INFORMATION GIVEN:
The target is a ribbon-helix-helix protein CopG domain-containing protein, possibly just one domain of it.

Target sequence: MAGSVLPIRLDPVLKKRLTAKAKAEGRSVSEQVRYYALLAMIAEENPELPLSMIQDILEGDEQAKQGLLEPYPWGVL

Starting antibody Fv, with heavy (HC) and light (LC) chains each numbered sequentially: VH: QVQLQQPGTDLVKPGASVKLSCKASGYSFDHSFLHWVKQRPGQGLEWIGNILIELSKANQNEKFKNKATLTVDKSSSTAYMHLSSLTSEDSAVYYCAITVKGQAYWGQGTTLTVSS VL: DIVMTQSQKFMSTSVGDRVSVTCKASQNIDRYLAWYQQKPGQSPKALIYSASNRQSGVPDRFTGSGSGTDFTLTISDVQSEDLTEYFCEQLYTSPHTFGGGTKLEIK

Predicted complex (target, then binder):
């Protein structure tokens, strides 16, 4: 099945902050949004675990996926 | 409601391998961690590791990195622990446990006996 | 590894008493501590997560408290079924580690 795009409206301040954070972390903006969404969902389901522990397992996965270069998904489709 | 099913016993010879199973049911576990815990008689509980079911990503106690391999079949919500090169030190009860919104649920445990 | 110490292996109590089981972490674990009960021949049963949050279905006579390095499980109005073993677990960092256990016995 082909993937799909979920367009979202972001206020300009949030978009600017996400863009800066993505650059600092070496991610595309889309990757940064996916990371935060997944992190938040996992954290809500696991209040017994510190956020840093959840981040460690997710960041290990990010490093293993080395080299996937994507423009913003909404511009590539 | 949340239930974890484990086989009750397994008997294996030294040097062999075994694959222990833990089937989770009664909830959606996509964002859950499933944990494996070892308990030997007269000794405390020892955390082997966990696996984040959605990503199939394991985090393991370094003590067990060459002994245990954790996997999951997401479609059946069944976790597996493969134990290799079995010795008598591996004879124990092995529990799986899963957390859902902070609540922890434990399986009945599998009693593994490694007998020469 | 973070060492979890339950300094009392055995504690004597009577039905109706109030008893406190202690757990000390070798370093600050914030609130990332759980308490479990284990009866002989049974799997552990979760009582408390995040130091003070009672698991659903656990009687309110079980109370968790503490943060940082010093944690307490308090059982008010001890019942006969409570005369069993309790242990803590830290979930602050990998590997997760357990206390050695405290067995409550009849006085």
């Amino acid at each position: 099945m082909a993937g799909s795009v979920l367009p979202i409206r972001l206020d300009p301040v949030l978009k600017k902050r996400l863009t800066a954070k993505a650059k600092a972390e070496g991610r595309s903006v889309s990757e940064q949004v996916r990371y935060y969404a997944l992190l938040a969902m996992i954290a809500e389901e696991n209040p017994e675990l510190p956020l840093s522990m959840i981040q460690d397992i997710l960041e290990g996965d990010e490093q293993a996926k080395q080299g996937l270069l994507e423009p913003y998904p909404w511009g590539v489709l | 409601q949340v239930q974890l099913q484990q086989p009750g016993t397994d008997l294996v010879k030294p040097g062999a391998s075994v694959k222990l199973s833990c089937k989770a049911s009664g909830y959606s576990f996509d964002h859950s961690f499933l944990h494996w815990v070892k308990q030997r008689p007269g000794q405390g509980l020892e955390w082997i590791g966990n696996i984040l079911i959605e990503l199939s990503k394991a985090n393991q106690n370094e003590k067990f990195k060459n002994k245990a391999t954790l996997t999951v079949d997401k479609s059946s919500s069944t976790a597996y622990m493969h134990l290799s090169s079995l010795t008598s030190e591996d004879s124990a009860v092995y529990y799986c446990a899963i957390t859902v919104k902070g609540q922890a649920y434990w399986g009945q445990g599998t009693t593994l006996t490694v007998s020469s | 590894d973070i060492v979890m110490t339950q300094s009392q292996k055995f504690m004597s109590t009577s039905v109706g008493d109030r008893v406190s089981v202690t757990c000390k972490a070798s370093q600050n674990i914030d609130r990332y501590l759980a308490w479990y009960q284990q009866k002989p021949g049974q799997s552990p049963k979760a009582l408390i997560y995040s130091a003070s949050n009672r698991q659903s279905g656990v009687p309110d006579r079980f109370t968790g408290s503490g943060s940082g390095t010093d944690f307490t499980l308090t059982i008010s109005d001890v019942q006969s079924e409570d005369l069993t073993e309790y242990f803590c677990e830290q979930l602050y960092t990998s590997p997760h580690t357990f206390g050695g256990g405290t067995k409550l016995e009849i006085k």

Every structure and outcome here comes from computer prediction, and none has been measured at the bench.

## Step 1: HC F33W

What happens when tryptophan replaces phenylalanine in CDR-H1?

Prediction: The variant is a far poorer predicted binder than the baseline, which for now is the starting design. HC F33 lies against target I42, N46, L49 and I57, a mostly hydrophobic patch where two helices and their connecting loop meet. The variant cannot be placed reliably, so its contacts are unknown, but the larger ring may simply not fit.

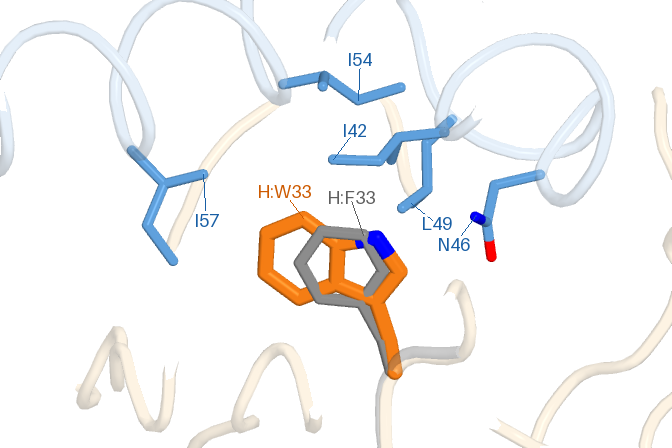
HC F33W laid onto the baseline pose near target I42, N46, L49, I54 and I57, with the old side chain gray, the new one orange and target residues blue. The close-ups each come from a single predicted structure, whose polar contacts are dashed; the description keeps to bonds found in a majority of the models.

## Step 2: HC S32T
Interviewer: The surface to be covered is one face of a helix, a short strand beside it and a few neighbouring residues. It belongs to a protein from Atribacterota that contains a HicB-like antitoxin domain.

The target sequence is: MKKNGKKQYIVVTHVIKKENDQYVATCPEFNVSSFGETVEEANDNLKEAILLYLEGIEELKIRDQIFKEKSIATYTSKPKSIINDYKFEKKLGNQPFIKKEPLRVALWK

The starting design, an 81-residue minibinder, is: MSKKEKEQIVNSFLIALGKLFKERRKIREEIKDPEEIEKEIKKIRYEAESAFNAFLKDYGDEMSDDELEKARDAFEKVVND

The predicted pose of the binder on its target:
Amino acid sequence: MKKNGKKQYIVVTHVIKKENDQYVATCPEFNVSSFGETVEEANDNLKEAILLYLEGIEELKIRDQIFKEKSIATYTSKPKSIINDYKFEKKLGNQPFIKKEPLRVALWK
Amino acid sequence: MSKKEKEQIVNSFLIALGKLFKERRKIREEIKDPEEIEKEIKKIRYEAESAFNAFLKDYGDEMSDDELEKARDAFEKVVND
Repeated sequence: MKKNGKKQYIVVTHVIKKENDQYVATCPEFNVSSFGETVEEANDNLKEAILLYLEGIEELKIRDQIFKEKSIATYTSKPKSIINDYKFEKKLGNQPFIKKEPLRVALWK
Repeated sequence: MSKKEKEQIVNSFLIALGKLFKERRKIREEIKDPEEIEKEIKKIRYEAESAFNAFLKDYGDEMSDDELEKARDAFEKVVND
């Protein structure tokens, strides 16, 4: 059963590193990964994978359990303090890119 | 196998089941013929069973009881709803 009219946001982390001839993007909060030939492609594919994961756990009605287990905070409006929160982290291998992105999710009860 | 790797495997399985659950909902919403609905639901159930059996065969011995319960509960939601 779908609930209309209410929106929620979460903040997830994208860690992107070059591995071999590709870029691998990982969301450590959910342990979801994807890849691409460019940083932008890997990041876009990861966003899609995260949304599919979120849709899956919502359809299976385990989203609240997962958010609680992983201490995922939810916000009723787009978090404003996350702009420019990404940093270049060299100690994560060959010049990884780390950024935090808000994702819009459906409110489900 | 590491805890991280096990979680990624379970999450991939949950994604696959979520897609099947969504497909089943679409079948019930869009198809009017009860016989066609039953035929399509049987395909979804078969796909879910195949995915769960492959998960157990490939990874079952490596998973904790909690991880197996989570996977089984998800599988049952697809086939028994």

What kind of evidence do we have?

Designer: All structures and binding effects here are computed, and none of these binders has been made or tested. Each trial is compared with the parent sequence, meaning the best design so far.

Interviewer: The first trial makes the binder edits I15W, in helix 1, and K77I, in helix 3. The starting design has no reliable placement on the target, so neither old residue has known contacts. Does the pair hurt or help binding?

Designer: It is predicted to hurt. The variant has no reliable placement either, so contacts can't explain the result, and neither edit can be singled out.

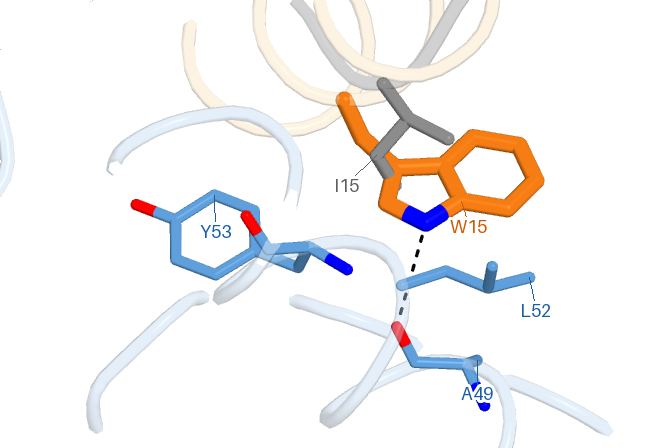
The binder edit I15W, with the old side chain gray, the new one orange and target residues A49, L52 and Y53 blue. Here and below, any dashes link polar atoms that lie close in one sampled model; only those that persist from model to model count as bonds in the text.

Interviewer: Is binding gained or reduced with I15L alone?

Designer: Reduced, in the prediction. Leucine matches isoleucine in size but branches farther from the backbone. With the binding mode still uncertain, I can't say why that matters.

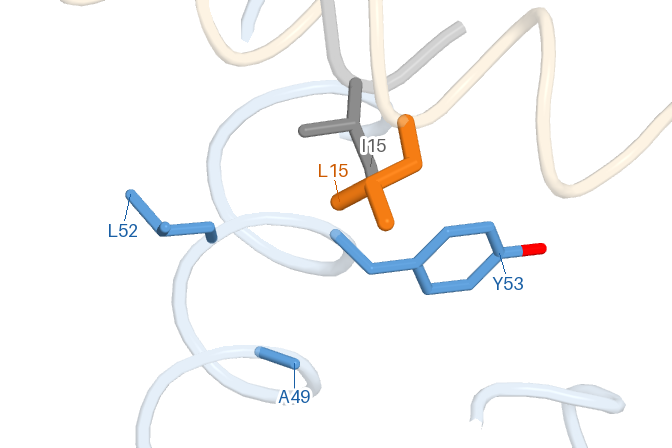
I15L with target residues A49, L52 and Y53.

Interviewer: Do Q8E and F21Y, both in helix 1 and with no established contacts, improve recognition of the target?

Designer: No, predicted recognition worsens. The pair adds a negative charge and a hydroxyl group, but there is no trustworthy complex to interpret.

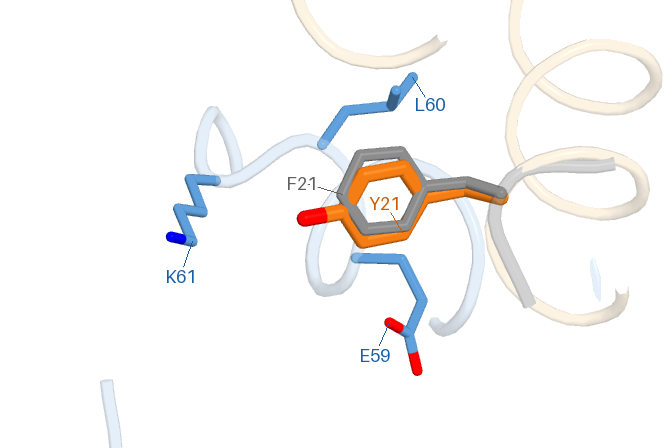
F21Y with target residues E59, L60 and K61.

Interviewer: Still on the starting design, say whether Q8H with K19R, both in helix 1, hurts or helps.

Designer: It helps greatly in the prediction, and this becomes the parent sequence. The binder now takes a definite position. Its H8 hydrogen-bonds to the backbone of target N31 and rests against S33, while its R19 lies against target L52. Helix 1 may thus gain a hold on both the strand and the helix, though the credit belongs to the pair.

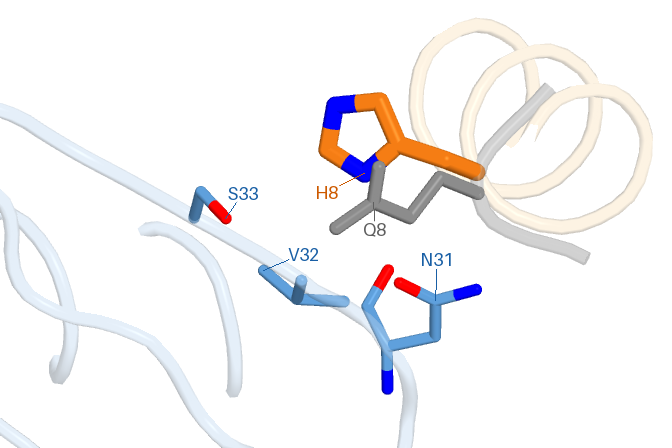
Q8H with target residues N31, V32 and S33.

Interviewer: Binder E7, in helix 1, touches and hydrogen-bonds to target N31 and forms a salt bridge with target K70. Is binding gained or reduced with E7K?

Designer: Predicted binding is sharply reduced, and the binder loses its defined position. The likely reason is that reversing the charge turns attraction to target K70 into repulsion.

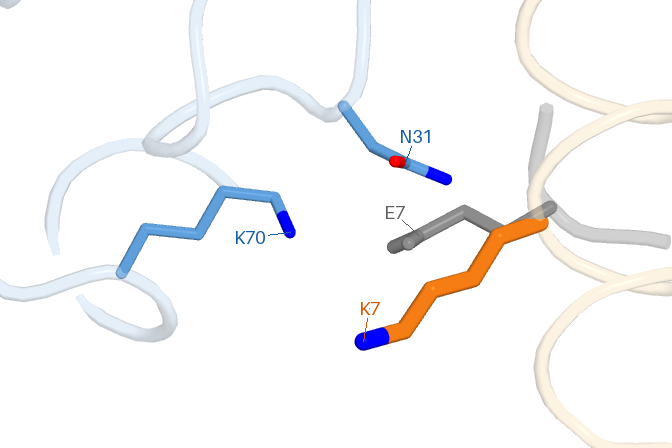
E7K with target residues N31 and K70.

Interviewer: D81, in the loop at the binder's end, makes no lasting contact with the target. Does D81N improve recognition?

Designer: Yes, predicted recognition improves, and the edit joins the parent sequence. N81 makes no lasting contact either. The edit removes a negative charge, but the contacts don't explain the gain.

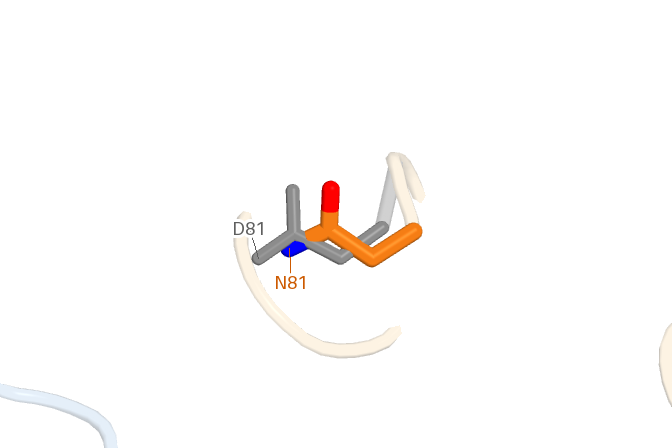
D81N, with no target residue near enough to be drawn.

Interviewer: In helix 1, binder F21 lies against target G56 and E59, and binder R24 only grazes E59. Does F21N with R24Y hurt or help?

EXERCISE:
Starting at the line that contains "E7K with target residues N31 and K70.", write out every line through the end of the entries above exactly, and omit the pictures.

EXERCISE RESULT:
E7K with target residues N31 and K70.

Interviewer: D81, in the loop at the binder's end, makes no lasting contact with the target. Does D81N improve recognition?

Designer: Yes, predicted recognition improves, and the edit joins the parent sequence. N81 makes no lasting contact either. The edit removes a negative charge, but the contacts don't explain the gain.

D81N, with no target residue near enough to be drawn.

Interviewer: In helix 1, binder F21 lies against target G56 and E59, and binder R24 only grazes E59. Does F21N with R24Y hurt or help?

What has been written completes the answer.